Background. Patients with renal anemia who show a poor response to erythropoietin might have iron insufficiency. Reticulocyte hemoglobin content (CHr) was measured in hemodialysis patients, and its potential as a marker for iron status was assessed by comparing CHr with ordinary markers. Methods. Ninety-one patients receiving maintenance hemodialysis were enrolled. Venous sampling was performed twice, at a 3-month interval. During the interval, none of the patients received any iron agent and there was no alteration in their erythropoietin doses. CHr was measured with an automated blood cell counter. Simultaneously, ordinary markers for iron status, such as hematocrit (Ht), mean hemoglobin content (CH), serum iron (Fe), ferritin (Fr), and transferrin saturation (TSAT), were measured. CHr was compared with these markers. Results. CHr randed from 24.1 to 34.7 pg, with a mean of 31.0 pg. CHr correlated with CH (P < 0.001), Fr (P < 0.01), Fe (P < 0.001), and TSAT (P < 0.001), but not with Ht. When patients were divided into two groups according to the CHr : CH ratio (CHr : CH ≧ 1 and CHr : CH < 1), there was no difference in any parameter between the two groups in the first measurement. In the second measurement, done after a 3-month interval, patients with CHr : CH ≧ 1 showed significantly higher values for CHr (P < 0.001), CH (P < 0.01), Fe (P < 0.05), and TSAT (P < 0.05) than patients with CHr : CH < 1. Conclusions. It was suggested that the CHr : CH ratio would predict changes in the state of iron supply. CHr might be a potential marker for monitoring renal anemia.

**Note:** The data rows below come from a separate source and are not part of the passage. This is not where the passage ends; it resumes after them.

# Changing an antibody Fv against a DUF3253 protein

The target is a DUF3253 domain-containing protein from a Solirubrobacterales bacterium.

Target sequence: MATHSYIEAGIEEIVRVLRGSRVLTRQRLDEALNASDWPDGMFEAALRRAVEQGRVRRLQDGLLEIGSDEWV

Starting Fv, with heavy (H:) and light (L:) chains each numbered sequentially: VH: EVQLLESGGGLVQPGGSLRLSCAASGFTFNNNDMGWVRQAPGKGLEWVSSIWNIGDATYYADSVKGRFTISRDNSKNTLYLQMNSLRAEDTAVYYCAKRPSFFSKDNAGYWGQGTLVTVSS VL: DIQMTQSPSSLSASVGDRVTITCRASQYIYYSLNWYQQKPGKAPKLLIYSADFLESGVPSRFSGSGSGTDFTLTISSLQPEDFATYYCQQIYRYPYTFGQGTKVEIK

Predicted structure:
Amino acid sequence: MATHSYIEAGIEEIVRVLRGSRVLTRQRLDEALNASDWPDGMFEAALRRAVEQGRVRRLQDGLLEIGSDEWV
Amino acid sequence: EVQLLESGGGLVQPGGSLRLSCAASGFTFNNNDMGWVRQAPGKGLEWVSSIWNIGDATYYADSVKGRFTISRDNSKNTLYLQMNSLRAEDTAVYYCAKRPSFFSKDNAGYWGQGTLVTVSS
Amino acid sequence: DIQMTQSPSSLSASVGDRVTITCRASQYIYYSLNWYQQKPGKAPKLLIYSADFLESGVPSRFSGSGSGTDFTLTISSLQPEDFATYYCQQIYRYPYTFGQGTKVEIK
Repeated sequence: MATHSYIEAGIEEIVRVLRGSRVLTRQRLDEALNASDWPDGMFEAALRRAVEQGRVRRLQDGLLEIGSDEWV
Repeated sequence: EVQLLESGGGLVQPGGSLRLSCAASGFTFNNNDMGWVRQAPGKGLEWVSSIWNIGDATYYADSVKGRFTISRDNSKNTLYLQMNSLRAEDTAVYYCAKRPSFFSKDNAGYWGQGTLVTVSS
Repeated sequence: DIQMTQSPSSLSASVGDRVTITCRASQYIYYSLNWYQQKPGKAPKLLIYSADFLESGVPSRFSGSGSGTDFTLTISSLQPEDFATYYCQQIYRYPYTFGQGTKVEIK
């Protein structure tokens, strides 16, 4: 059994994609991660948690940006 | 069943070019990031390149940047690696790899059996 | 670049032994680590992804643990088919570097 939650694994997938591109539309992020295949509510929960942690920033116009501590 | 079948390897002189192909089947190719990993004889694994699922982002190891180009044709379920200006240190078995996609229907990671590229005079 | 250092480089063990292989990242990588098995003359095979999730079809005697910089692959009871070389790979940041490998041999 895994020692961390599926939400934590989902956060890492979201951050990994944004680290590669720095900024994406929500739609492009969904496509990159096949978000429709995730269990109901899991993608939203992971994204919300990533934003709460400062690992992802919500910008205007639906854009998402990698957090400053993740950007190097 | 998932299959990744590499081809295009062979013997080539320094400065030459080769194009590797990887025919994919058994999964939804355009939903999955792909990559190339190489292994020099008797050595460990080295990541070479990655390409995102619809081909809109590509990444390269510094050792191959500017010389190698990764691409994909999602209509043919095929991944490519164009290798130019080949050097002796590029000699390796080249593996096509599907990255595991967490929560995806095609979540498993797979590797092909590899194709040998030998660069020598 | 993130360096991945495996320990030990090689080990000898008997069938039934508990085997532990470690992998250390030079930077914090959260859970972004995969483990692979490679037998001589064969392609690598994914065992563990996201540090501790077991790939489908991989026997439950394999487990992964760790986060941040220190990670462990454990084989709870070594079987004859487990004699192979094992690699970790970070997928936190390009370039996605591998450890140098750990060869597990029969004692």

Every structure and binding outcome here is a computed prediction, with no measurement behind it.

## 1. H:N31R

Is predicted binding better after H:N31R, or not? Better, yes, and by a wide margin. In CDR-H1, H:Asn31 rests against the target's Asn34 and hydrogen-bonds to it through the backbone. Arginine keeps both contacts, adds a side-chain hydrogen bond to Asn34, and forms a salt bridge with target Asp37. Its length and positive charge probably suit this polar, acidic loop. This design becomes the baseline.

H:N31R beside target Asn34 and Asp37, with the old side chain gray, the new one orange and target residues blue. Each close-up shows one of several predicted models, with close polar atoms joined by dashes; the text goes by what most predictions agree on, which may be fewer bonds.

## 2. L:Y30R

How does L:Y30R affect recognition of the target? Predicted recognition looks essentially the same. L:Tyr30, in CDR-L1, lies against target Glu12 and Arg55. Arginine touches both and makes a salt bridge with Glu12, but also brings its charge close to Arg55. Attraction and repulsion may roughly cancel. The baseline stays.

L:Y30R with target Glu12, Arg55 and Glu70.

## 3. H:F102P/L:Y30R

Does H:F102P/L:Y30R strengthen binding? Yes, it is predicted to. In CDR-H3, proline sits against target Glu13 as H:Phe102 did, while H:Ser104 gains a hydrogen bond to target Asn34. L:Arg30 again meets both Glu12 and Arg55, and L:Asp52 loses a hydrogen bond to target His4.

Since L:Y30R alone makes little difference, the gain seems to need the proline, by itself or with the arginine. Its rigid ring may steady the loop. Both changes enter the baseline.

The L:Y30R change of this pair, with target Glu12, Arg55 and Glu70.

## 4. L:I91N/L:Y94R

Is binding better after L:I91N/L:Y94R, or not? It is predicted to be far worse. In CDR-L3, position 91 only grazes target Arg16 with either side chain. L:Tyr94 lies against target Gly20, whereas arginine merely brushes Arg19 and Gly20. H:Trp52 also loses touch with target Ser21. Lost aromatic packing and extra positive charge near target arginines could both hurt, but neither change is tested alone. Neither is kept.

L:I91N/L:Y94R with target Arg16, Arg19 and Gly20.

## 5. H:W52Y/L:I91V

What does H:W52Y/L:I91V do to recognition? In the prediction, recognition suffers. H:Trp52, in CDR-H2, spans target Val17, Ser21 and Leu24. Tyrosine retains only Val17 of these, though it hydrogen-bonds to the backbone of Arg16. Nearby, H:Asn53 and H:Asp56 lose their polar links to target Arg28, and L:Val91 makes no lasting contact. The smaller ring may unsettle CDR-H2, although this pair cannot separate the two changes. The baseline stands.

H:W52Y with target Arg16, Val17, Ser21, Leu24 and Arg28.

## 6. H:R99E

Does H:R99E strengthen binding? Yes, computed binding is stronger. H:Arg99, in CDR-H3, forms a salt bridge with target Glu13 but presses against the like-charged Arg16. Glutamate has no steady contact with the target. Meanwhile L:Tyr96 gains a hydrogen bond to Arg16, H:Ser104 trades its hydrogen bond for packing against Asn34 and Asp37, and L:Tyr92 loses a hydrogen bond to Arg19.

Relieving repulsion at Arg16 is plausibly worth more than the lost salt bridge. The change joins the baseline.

接受促红细胞生成素治疗但贫血反应不佳的肾性贫血患者可能存在铁缺乏。本研究在血液透析患者中测量网织红细胞血红蛋白含量(CHr),并通过比较 CHr 与常规标志物来评估其作为铁状态标志物的潜力。
共纳入 91 名接受维持性血液透析的患者。在 3 个月的间隔期内进行两次静脉采样。在此期间,所有患者均未接受任何铁剂治疗,且未改变促红细胞生成素剂量。使用自动血细胞计数器测量 CHr。同时,测量铁状态的常规标志物,如血细胞比容(Ht)、平均血红蛋白含量(CH)、血清铁(Fe)、铁蛋白(Fr)和转铁蛋白饱和度(TSAT)。比较 CHr 与这些标志物。
CHr 范围为 24.1 至 34.7 pg,平均值为 31.0 pg。CHr 与 CH(P < 0.001)、Fr(P < 0.01)、Fe(P < 0.001)和 TSAT(P < 0.001)相关,但与 Ht 无关。根据 CHr:CH 比值(CHr:CH ≥ 1 和 CHr:CH < 1)将患者分为两组,在第一次测量时两组之间的任何参数均无差异。在 3 个月间隔后的第二次测量中,CHr:CH ≥ 1 的患者的 CHr(P < 0.001)、CH(P < 0.01)、Fe(P < 0.05)和 TSAT(P < 0.05)值显著高于 CHr:CH < 1 的患者。
CHr:CH 比值可能预测铁供应状态的变化。CHr 可能是监测肾性贫血的潜在标志物。